Got up at 6am and exercised. Well done. Yesterday afternoon I had felt my determination to do this and this morning there was no question that I would stay in bed. At 5.40am there was a thunderstorm outside my window. It was as if the universe was giving me a little extra assistance. I exercised with pleasure and satisfaction. On my way to the house the swans were on the lake once again. I stopped to watch them, so graceful and serene.
As I returned home last night feeling very good about my new-found discipline, I wondered to myself whether Samantha would call. She always calls when I am feeling good. Within 10 minutes of me being home the phone rang. My first thought was that it was Samantha, but I have that thought pretty often. I picked up the phone and it was Samantha. I should have let it ring but my ego wouldn’t let me. She has some holiday and wants to see me. She misses talking to me (how ironic considering she does all the talking and none of the listening). She has had an old film developed and a photo of me made her cry – she even shed a tear on the phone. She said she would like to come over at the weekend. I told her I’m busy and wondered out loud why she wasn’t going to spend the time with her boyfriend. As soon as I had broached this subject I changed it.

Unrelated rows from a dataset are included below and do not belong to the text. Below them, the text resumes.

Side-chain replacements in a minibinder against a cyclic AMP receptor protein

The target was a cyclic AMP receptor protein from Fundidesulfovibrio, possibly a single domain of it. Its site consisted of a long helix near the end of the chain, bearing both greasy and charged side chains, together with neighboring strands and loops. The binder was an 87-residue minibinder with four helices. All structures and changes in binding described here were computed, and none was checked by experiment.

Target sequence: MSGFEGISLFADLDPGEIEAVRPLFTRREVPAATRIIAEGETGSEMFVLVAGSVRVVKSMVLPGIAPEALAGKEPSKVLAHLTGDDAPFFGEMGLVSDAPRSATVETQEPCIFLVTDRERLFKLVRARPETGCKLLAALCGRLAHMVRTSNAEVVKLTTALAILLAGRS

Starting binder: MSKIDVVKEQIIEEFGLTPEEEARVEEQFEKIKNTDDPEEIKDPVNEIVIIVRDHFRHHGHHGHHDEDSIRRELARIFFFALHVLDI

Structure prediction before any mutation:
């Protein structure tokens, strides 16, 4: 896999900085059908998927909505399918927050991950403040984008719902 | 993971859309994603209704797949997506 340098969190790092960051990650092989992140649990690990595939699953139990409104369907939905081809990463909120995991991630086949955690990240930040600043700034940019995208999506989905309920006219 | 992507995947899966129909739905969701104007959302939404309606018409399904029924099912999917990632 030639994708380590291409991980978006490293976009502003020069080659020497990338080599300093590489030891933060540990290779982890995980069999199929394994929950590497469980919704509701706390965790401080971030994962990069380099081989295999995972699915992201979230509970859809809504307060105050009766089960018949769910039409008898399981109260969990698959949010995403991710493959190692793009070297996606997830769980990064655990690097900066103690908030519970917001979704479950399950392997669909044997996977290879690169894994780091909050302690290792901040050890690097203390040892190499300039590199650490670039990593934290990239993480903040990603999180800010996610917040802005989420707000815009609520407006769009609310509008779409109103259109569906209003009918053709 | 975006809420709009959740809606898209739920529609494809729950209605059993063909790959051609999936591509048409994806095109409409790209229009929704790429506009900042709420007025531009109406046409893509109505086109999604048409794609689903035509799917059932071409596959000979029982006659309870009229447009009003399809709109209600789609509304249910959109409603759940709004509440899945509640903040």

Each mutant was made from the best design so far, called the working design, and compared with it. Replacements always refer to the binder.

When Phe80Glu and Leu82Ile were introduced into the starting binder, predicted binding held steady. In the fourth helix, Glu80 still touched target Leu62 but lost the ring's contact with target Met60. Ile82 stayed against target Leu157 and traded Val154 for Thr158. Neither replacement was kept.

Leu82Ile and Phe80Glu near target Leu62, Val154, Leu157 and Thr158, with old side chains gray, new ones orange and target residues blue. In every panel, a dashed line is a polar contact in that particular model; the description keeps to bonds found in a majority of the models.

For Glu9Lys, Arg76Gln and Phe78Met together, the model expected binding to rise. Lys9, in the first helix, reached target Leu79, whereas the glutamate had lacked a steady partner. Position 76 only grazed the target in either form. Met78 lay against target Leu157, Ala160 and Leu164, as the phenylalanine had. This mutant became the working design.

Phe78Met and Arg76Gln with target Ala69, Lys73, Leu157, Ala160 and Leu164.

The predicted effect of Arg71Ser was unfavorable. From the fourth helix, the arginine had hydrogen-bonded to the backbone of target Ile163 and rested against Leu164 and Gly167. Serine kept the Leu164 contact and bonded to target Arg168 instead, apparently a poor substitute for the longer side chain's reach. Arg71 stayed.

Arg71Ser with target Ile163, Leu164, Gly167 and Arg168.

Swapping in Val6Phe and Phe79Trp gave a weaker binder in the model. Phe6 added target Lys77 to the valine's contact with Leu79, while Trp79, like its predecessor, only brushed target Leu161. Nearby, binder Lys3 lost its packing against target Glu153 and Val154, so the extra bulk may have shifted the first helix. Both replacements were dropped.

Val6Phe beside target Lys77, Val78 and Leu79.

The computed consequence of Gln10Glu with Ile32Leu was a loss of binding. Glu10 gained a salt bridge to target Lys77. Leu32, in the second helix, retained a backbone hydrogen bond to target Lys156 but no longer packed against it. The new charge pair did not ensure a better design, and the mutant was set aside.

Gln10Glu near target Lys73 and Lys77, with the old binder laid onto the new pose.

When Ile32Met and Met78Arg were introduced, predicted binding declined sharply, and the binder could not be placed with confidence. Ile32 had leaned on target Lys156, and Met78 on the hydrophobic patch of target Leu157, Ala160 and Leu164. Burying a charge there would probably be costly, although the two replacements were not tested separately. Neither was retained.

The conversation didn’t take long and I agreed to ring her. After I hung up I considered contacting the men. I felt okay but I didn’t want to risk it so I phoned Leon. He wasn’t available so I left a message, nor was Sunil, another message, nor Dev. I left it there and thought maybe I’d ring later. I considered ringing George but somehow it didn’t feel right. Within 10 minutes Dev phoned me back and we chatted about Samantha and about his ex. He wants her to ring and feels tempted to get back with her if she were to ask. I told him just what Sunil had told him the day before. Don’t do it. Whatever is on offer he’s got something better to do – we all have. I had been fully justified in contacting the men. My chat with Dev had boosted my male energy and strengthened both my resolve and his.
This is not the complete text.